§ Provided records
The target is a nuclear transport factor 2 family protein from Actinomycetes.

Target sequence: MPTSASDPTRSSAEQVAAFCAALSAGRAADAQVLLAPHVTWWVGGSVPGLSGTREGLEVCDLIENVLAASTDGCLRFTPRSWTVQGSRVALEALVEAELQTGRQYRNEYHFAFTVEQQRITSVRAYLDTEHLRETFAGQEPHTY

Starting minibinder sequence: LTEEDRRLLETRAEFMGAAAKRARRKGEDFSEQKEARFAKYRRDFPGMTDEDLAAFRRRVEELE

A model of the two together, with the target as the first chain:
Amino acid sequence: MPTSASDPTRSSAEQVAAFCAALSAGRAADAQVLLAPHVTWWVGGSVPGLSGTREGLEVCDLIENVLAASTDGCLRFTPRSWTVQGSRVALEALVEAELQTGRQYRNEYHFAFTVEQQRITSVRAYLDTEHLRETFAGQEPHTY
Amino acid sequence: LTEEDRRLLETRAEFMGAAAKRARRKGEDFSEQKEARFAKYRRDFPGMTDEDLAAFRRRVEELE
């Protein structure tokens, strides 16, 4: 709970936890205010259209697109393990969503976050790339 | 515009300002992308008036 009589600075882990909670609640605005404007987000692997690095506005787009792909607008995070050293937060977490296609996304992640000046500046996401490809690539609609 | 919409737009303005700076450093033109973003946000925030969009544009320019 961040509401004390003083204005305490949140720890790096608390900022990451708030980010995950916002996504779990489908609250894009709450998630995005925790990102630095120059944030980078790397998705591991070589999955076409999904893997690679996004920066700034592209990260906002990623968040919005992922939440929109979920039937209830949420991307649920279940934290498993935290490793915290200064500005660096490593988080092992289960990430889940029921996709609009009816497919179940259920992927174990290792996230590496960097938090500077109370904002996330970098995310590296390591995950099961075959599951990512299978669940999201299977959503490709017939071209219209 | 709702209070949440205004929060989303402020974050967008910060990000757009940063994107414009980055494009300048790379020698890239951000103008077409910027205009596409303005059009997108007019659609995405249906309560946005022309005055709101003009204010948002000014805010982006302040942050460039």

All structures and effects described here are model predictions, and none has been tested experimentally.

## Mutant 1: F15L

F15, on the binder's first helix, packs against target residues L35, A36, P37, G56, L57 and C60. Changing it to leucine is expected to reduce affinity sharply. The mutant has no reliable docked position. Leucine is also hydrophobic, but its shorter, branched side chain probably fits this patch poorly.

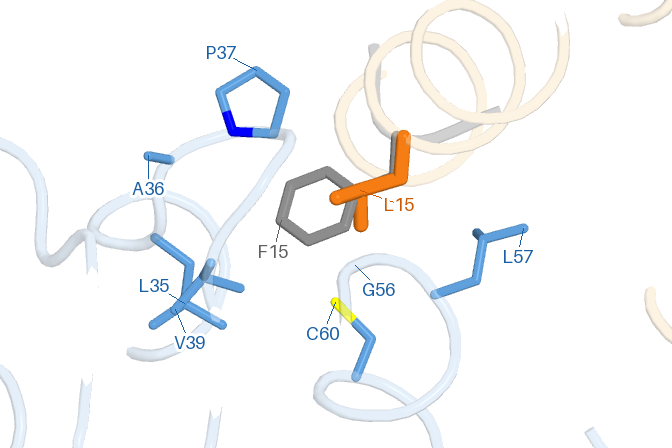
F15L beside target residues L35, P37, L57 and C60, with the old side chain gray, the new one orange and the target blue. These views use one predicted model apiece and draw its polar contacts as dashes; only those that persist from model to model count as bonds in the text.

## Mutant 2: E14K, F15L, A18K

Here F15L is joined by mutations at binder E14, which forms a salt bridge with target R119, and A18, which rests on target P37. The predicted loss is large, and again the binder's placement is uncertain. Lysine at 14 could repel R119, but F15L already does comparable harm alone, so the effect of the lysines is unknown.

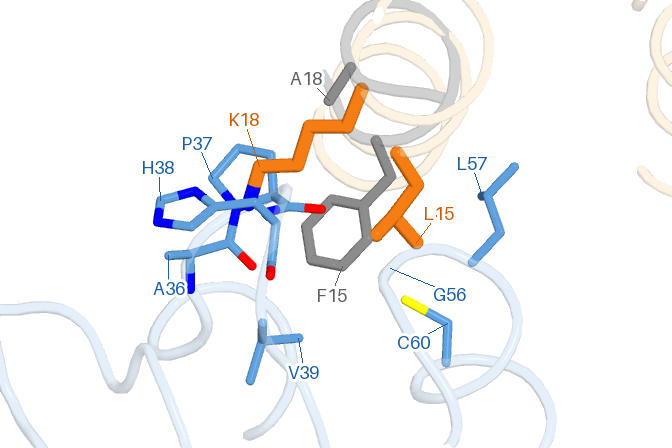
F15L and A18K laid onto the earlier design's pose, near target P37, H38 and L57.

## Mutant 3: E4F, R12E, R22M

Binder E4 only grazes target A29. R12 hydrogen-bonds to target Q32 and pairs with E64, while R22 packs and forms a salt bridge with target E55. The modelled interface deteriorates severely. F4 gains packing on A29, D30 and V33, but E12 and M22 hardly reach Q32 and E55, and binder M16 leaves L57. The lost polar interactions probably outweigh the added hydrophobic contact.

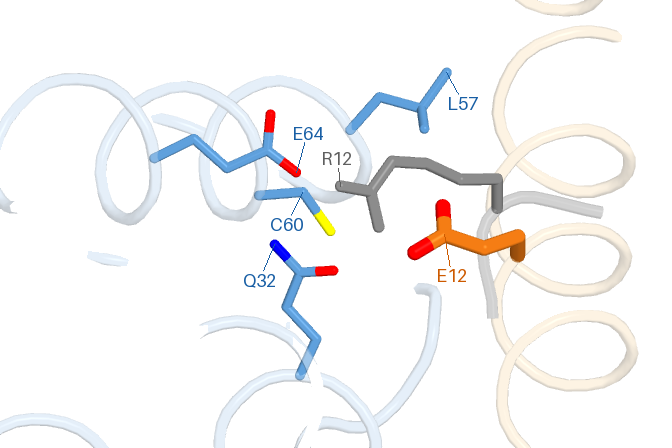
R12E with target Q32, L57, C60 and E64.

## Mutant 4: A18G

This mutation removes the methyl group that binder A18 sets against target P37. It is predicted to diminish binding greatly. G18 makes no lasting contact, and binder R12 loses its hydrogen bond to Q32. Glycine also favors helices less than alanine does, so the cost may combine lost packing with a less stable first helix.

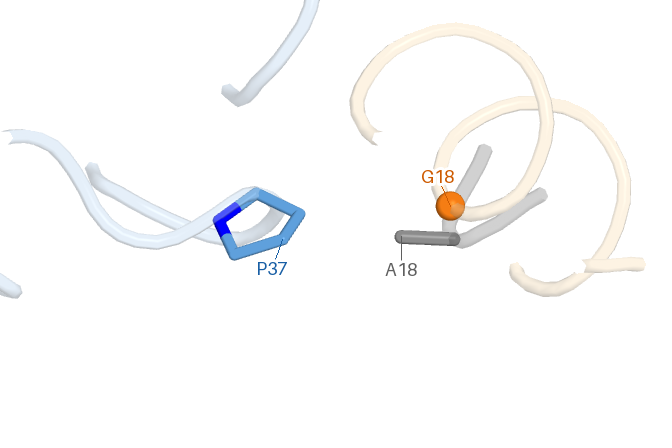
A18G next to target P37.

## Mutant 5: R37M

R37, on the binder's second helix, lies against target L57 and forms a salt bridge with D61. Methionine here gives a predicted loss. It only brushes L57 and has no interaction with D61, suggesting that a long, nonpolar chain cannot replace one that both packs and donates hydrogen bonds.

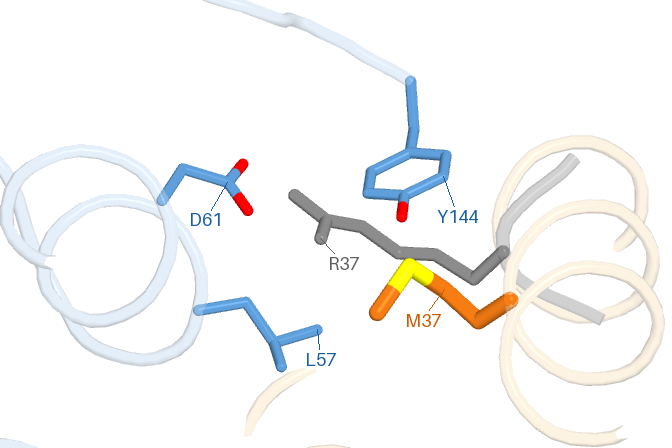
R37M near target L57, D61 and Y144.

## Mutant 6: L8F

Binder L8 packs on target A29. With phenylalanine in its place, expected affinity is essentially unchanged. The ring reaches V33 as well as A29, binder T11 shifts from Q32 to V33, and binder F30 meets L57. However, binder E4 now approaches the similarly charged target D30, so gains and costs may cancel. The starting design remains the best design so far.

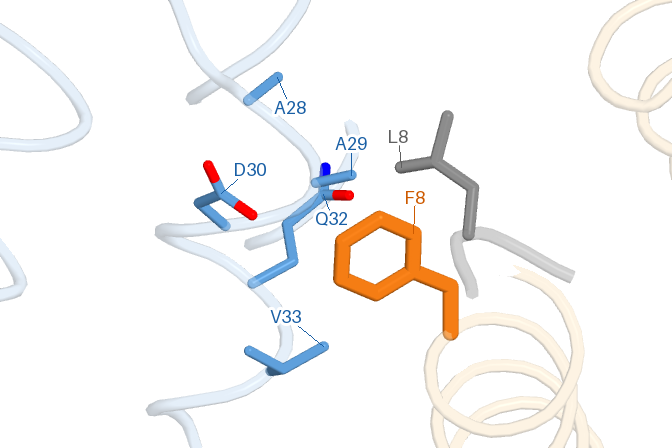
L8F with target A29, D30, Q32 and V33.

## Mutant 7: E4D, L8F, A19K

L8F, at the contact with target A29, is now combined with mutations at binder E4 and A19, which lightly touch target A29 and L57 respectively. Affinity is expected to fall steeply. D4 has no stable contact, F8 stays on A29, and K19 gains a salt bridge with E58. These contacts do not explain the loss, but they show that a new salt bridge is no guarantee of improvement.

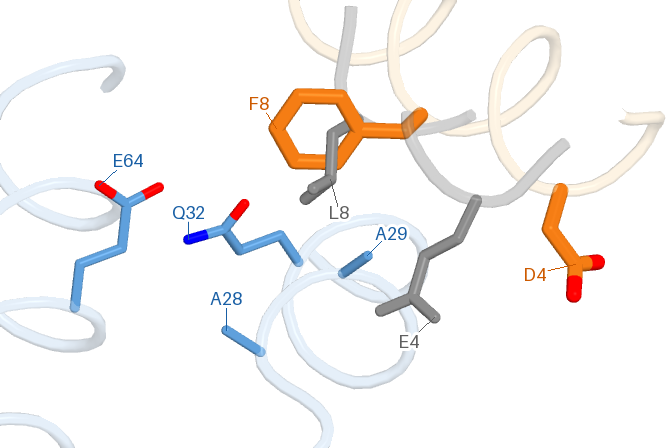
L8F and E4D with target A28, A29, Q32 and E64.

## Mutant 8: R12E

§ What is expected
Take every line from the listing above that includes the word "near" and copy it.

§ Expected answer
F15L and A18K laid onto the earlier design's pose, near target P37, H38 and L57.
R37M near target L57, D61 and Y144.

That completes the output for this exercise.